3. Retrying hard declines. Submitting retries after stolen card, pickup card, or fraudulent transaction decline codes violates network rules and increases the merchant's fraud risk score. Distinguish hard declines (permanent) from soft declines (transient) and route them to different handling paths — hard declines should trigger a customer notification flow, not an automated retry.
4. Using the wrong MIT type flag. Flagging a variable usage charge as RECURRING fixed amount creates a discrepancy between the submitted mandate type and the actual charge pattern. Issuers that perform mandate validation will decline these; those that don't create a compliance exposure if the customer disputes the charge.
5. Failing to update stored credentials after card reissuance. Banks reissue cards constantly — expiration, loss, fraud replacement. Without an account updater integration, the stored credential becomes stale and MITs fail silently. This is a primary driver of passive churn in subscription businesses and is entirely preventable.
Merchant-Initiated Transaction (MIT) and Tagada
Tagada's payment orchestration layer handles MIT flagging, credential storage, and smart retry logic as first-class features — abstracting the per-network complexity that makes correct MIT implementation difficult to maintain across Visa, Mastercard, and Amex simultaneously.

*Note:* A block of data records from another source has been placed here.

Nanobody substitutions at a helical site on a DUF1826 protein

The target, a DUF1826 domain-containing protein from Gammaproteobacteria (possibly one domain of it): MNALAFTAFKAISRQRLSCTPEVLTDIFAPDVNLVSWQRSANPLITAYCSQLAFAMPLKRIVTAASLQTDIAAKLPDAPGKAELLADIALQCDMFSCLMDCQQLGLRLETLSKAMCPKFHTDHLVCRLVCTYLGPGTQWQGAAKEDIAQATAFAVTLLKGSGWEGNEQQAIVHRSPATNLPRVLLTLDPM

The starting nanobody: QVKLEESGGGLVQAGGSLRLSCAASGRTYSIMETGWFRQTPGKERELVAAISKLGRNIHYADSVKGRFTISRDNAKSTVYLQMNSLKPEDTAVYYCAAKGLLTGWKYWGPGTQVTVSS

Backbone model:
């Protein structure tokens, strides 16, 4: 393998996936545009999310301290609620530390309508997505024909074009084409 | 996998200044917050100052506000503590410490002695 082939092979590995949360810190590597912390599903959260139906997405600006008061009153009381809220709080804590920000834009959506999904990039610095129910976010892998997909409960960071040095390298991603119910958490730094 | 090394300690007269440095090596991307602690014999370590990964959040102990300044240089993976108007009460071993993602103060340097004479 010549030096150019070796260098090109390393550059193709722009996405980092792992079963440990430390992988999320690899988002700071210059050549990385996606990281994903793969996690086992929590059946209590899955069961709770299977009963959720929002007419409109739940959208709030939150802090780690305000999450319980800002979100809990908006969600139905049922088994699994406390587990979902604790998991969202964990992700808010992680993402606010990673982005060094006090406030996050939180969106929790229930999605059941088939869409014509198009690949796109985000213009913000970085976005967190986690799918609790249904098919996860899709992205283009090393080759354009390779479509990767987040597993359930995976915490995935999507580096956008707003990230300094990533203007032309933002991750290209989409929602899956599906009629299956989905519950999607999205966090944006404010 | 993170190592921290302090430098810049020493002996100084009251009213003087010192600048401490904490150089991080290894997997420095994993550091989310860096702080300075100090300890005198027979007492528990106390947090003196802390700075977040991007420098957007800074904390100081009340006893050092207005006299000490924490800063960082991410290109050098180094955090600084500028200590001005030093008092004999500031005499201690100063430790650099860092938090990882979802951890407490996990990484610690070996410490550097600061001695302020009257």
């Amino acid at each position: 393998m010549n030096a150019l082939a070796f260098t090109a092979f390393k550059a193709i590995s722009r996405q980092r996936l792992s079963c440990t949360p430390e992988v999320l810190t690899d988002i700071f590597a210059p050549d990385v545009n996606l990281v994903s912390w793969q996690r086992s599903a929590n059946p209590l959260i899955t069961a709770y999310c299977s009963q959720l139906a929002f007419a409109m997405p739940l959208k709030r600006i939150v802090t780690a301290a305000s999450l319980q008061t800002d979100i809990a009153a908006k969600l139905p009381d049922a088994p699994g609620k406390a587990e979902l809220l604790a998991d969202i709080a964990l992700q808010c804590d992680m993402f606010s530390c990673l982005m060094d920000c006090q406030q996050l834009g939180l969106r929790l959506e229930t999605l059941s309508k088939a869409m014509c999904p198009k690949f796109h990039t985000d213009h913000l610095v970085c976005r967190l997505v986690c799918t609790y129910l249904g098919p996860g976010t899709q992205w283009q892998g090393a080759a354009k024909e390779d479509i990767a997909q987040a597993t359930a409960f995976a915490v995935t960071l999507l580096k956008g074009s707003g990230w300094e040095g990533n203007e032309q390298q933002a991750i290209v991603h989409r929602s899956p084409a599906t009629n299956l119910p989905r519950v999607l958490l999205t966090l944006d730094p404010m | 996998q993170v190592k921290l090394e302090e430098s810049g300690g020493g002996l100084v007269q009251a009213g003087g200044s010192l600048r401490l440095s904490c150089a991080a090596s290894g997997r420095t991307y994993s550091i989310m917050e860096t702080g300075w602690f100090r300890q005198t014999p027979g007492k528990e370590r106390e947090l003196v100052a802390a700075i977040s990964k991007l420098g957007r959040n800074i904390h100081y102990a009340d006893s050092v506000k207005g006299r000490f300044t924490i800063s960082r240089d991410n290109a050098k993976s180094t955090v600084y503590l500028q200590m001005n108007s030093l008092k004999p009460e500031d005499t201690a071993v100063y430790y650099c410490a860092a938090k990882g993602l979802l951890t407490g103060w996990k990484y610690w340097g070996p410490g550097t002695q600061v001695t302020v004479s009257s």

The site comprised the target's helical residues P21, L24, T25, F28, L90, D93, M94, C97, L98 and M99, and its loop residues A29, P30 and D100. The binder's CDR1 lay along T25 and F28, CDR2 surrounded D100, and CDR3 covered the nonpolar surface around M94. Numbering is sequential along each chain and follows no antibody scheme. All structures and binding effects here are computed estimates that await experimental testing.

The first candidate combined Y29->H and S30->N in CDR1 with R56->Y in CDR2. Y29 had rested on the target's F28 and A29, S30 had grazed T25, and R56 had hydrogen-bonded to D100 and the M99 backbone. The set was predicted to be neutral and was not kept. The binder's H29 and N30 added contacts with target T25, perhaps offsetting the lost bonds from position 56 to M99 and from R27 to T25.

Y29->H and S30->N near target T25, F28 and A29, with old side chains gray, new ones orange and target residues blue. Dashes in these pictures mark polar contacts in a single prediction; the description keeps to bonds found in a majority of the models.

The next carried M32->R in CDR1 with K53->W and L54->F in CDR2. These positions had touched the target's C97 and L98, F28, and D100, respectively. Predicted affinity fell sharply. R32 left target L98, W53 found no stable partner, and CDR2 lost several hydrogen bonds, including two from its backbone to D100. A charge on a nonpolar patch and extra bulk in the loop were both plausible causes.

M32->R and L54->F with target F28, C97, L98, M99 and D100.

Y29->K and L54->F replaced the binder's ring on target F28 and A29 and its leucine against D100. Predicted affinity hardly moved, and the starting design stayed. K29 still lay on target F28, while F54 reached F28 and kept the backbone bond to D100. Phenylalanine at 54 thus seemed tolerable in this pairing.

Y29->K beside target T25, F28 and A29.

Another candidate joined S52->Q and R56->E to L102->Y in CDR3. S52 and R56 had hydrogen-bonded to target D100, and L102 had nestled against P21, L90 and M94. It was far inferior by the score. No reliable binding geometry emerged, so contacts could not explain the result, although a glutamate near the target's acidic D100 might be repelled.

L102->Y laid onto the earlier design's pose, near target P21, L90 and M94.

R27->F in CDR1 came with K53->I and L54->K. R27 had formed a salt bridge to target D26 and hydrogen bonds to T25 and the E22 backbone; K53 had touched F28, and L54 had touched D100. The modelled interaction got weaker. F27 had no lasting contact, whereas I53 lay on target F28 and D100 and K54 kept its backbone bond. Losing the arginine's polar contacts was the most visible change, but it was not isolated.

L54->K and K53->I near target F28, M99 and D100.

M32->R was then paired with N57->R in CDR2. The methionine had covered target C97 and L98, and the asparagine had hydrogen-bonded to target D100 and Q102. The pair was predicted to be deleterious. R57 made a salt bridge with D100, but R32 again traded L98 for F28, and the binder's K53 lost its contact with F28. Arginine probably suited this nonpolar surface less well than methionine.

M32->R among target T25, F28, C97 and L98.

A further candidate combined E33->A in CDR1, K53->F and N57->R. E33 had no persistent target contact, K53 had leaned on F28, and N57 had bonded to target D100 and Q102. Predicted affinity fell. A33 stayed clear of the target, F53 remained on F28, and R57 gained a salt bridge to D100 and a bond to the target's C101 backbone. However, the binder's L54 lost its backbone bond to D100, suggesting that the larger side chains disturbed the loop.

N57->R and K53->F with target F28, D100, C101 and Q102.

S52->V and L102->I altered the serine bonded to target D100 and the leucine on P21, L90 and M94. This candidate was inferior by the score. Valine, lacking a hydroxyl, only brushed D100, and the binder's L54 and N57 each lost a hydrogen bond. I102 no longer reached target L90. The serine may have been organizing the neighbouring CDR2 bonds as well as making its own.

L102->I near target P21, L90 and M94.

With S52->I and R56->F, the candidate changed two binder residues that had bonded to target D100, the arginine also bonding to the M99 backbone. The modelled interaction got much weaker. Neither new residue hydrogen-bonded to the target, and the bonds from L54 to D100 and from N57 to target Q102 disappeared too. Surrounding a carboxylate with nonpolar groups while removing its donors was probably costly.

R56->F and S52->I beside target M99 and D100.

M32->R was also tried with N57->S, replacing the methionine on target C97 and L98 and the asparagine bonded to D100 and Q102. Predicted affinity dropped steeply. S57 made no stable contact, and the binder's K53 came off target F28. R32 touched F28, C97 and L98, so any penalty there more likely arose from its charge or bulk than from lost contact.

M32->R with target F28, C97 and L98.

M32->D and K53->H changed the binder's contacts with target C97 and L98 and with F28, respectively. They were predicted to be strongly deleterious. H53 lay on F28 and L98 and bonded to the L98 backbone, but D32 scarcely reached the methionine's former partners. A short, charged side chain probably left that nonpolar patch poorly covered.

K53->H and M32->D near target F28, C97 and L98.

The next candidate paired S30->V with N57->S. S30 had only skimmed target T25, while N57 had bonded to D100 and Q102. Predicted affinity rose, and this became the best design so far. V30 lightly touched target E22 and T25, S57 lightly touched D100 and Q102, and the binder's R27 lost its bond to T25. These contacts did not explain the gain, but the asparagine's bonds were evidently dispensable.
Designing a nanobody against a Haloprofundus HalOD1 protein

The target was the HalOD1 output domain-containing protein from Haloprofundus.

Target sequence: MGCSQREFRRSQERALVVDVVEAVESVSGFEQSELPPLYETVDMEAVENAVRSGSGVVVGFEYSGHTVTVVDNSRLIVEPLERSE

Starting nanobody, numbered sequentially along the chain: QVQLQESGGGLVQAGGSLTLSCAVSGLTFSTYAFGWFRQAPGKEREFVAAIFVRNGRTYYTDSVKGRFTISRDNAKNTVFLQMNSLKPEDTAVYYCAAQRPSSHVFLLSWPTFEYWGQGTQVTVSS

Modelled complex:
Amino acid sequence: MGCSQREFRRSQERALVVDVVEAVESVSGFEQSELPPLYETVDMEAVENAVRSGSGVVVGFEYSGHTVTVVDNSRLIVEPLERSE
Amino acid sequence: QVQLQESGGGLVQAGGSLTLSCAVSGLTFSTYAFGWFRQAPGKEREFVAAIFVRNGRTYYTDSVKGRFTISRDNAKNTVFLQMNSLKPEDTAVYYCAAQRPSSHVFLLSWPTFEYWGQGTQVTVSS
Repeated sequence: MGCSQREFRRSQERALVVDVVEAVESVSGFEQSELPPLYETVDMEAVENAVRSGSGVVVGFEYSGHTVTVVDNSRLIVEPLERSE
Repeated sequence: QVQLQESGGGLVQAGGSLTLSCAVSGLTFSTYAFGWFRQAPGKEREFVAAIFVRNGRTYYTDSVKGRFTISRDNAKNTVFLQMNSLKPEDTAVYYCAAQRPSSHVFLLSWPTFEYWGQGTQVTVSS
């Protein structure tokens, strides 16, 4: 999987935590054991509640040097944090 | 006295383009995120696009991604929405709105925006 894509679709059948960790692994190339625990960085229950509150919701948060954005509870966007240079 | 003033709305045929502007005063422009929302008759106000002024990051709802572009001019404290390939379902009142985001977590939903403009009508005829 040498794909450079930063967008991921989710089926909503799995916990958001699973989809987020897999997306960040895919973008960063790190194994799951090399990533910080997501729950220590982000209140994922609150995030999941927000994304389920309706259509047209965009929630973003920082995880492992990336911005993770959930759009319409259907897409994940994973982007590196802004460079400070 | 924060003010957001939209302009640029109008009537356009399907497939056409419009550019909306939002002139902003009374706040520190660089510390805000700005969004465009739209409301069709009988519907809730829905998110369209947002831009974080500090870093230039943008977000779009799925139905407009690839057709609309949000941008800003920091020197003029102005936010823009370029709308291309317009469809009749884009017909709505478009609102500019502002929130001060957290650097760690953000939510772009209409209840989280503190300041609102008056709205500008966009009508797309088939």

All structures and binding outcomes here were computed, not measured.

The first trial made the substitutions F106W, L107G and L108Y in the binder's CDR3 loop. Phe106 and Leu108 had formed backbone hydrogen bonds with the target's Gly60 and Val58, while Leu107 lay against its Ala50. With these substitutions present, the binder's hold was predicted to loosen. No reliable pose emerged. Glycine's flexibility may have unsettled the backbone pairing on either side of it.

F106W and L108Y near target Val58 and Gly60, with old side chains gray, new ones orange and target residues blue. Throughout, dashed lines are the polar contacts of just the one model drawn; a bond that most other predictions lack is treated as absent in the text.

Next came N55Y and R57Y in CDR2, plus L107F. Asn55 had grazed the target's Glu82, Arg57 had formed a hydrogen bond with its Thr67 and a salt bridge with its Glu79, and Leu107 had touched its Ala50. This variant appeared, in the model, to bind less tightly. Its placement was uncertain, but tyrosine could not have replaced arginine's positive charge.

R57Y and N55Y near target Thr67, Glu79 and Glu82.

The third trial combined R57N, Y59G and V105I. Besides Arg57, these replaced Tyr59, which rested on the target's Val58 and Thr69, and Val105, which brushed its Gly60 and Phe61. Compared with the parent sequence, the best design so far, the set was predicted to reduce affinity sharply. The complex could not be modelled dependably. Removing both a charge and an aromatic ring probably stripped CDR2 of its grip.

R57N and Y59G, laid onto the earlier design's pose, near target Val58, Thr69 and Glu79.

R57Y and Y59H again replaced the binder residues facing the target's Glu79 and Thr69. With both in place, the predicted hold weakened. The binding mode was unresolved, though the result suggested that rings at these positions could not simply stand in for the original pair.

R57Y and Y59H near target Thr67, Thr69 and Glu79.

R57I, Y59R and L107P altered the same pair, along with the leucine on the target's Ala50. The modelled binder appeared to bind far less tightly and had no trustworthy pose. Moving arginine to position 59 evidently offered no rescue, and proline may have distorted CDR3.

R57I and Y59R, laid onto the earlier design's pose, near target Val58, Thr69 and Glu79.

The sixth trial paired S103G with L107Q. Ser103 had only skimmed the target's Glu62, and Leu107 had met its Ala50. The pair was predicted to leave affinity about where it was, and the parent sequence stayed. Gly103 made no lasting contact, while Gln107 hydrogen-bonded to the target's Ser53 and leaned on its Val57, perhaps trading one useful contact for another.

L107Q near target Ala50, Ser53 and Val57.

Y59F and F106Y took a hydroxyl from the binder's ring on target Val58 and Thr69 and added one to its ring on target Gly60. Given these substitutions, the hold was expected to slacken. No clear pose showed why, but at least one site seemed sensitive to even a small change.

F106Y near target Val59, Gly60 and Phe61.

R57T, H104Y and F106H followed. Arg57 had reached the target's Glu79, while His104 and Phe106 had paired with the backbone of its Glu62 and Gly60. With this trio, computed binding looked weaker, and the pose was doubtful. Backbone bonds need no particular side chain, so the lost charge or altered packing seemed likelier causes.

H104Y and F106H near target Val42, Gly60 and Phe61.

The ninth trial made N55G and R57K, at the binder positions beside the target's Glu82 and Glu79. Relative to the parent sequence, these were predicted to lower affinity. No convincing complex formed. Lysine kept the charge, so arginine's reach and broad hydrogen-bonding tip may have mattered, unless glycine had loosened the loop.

MIT Orchestration with Tagada
When routing a recurring charge through Tagada, the platform automatically attaches the correct stored-credential indicator and network transaction ID to each MIT submission — sourced from the original CIT recorded at signup. If the primary acquirer declines, Tagada's retry engine applies network-compliant retry windows and can cascade to a backup acquirer without resetting the retry count. This means merchants get both higher authorization rates and full compliance without building retry infrastructure themselves.
Tagada also integrates with Visa Account Updater and Mastercard ABU out of the box, so stored credentials are refreshed proactively before they expire. For platforms managing card-on-file records across multiple payment methods and geographies, this eliminates a significant source of involuntary churn and reduces the engineering burden of keeping network mandate compliance current as rules change annually.